The J-LLM associated with ChronoBench handles multi-physics simulations, including but
not limited to:
- Collision, Contact, and Friction Dynamics (MBD): Scenarios involving multi-link arms, gear mechanisms, slider-crank system, and other typical mechanisms.
- Vibration, deformation, stress, and strain (FEA): Scenarios involving cable, beam, shells, plates that evaluate the S-LLM's proficiency in structural analysis.
- Vehicle Dynamics (VEH): City buses, off-road vehicles (e.g., HMMWV, M113), trucks (e.g., Kraz, MAN), and sedans are used to test the S-LLM's ability to simulate driving scenarios. Driver, engine, transmission, and tire models, as well as high-level control policies integrated with sensors, are included in the benchmark.
- Sensor Integration (SEN): Scenarios involving GPS, IMU, LiDAR, and camera sensors are used to exercise the S-LLM's capability to support perception tasks for autonomous vehicles and robotic systems.

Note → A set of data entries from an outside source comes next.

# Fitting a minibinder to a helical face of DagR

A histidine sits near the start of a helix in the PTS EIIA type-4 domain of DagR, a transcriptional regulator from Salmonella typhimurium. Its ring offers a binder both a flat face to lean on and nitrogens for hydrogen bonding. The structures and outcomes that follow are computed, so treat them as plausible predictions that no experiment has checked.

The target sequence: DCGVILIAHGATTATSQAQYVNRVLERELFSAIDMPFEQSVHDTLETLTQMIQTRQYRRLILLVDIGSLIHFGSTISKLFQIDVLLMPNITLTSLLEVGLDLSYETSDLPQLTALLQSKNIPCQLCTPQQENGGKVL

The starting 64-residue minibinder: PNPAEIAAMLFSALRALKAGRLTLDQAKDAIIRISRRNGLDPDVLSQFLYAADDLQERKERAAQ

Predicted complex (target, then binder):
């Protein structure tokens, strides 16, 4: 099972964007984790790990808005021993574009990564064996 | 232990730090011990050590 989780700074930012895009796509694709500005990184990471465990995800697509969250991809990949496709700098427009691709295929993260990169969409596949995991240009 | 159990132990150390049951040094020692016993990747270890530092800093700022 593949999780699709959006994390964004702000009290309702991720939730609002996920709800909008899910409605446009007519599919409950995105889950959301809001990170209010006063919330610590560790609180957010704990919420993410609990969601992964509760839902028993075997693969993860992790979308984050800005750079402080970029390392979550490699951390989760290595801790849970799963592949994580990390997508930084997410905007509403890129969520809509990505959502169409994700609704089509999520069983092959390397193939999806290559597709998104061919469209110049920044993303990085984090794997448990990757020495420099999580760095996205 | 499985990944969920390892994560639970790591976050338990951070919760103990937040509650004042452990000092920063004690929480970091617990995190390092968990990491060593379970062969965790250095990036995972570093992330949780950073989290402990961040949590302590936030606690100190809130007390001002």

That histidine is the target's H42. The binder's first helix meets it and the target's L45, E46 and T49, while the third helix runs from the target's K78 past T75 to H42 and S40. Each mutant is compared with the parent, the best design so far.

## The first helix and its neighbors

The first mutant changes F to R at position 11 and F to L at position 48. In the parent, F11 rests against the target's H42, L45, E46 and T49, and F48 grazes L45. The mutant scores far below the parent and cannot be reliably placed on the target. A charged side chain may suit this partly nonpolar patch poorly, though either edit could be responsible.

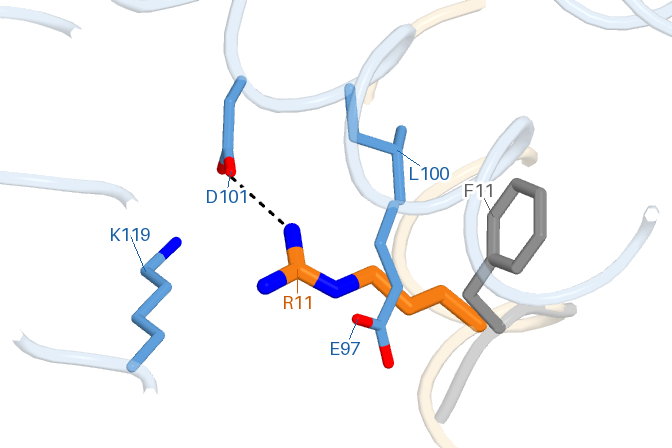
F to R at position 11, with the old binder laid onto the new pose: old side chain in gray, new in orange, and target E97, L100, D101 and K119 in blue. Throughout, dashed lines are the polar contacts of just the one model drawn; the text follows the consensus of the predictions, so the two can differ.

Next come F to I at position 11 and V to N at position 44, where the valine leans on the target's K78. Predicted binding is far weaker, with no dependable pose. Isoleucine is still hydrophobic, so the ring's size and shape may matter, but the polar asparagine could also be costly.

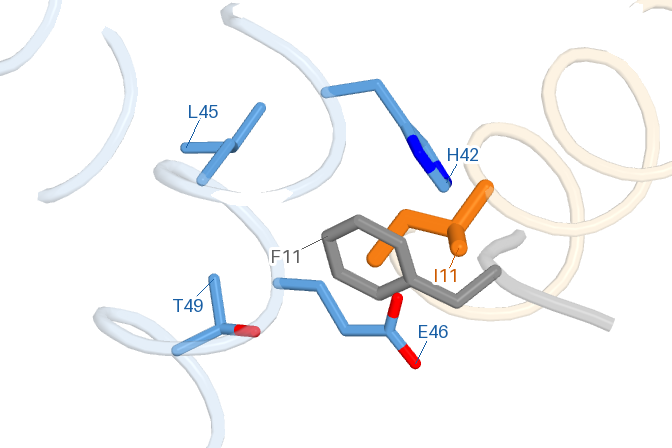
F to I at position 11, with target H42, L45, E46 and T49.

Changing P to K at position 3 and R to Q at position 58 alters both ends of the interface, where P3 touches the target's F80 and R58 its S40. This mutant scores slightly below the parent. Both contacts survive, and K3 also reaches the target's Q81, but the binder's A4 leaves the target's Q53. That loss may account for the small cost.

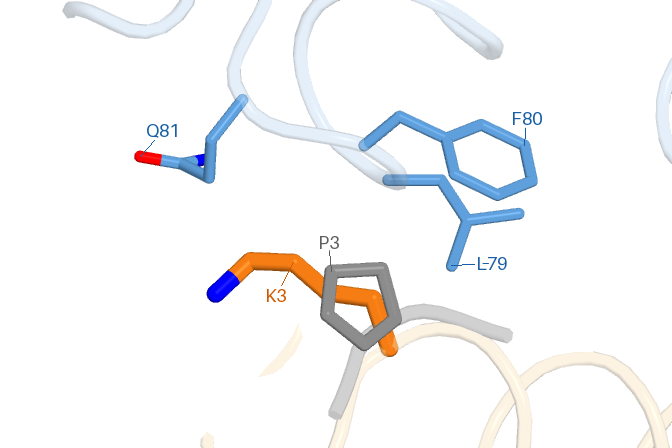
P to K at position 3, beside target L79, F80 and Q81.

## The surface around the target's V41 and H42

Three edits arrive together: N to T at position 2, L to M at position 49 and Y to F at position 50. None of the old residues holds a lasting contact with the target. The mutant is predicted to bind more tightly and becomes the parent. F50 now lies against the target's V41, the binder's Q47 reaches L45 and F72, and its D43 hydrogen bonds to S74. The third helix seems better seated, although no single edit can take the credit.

- Robotics Dynamics (RBT): The benchmark touches on robotic systems like Turtlebot, Curiosity, and VIPER, as well as granular dynamics and deformable terrain simulations, e.g., the Soil Contact Model (SCM) that come into play in off-road operations for both robots and vehicles.
ChronoBench draws on 102 demonstration tasks associated with 34 distinct physical systems of the categories MBD through RBT listed above. These tasks involve setting up and progressively modifying virtual experiment scripts, with each task broken down into three high-quality turns. These turns have been designed by simulation experts to gradually increase in complexity, thus enabling the J-LLM to provide a robust assessment of the S-LLM's capabilities. A list of example simulation scenarios in ChronoBench is provided in the above figure.
The ChronoBench pipeline for evaluating S-LLMs is shown above. The J-LLM is calibrated using a
validation set containing pairs of ground-truth and generated scripts. The prompts given to the
J-LLM are interactively optimized to match the score provided by the expert. Then the J-LLM is
used to evaluate the S-LLM based on the generated scripts, ground-truth scripts, and the API
documentation.
Complementing the end-to-end ChronoBench evaluation, the study introduces PyChronoBench, a lightweight multiple-choice benchmark targeting fine-grained knowledge of the PyChrono API. It contains 280 questions (contact modeling, body creation, solver settings, sensor configuration, and other frequent developer tasks), each with a single correct option among four distractors for trivial automatic grading. PyChronoBench lives in its own repository: github.com/uwsbel/PyChronoBench.